*WORK INSTRUCTION*: Please output exactly the lines of the material from the first through the line containing "Target sequence (residues", and nothing more.

══════════════════════════════

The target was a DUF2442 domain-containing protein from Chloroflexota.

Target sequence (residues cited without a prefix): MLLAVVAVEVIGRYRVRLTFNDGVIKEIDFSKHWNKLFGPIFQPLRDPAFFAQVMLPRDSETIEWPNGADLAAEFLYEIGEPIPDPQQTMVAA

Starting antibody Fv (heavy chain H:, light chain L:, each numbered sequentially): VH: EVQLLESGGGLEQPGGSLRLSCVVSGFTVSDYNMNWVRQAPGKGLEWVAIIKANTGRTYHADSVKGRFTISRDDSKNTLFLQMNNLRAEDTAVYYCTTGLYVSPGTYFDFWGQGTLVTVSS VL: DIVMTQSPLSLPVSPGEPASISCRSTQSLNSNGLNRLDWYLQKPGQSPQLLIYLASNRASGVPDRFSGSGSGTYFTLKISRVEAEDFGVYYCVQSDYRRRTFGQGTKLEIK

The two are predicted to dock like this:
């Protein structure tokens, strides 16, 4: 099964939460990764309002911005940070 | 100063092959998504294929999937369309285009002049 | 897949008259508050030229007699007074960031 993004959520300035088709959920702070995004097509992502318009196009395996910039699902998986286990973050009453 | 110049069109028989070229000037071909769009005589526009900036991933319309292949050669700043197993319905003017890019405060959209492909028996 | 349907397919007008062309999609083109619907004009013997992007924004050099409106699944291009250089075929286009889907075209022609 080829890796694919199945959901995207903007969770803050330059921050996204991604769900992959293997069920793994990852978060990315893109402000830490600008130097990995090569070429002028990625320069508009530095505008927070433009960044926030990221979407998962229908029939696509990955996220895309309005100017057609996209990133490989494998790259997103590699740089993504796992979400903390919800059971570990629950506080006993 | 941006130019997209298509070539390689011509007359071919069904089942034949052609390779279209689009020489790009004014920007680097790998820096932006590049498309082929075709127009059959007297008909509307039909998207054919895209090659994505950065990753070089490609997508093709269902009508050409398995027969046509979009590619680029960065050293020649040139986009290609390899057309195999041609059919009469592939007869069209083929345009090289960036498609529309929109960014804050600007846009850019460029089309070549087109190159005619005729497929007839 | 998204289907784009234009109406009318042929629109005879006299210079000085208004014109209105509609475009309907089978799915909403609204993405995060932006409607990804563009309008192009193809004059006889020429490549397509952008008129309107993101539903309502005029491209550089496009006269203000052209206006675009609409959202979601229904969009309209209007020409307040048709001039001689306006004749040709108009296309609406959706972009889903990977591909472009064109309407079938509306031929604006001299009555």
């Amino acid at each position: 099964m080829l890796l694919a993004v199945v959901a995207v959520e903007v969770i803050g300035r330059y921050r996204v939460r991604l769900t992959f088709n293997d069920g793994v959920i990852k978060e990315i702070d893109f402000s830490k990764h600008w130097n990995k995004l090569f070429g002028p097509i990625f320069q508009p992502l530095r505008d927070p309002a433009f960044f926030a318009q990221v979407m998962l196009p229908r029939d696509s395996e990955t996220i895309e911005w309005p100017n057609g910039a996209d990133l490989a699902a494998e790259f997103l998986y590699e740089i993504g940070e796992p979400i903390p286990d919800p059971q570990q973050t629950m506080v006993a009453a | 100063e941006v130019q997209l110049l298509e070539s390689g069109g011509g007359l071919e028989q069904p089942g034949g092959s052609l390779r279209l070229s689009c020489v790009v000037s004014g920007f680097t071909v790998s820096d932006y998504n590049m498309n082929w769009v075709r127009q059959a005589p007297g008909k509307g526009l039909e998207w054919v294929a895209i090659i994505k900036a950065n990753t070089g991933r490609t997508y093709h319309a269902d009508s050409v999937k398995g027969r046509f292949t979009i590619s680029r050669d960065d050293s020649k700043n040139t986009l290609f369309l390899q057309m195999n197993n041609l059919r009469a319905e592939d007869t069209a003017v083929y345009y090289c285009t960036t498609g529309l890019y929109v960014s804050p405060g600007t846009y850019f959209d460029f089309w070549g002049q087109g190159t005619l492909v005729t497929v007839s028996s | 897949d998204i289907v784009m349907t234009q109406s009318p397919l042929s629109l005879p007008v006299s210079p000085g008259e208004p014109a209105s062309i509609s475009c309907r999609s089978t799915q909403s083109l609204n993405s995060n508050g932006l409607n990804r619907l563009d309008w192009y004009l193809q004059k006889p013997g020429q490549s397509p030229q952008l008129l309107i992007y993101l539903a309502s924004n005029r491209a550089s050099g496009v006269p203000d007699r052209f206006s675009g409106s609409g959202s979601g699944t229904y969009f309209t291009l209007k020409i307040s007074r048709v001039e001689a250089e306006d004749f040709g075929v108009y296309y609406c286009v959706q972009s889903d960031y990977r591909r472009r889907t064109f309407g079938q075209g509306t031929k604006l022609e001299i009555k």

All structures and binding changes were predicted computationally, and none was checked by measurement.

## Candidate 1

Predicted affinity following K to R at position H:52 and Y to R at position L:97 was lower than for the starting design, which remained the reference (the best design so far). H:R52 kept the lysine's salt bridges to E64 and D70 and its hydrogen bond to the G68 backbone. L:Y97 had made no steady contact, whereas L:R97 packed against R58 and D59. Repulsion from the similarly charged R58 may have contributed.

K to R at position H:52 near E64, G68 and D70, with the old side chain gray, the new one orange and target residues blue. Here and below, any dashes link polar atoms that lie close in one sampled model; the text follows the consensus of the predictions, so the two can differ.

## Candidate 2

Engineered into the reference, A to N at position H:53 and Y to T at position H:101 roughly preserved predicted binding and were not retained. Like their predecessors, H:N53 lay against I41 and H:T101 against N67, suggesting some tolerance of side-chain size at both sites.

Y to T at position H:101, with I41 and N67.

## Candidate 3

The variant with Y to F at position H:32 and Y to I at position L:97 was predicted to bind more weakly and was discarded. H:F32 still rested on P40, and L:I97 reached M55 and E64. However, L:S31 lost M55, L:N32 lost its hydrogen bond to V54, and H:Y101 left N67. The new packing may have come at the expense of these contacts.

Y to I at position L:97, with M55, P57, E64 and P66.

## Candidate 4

══════════════════════════════

*SOLUTION FOR THIS EXERCISE*:
The target was a DUF2442 domain-containing protein from Chloroflexota.

Target sequence (residues cited without a prefix): MLLAVVAVEVIGRYRVRLTFNDGVIKEIDFSKHWNKLFGPIFQPLRDPAFFAQVMLPRDSETIEWPNGADLAAEFLYEIGEPIPDPQQTMVAA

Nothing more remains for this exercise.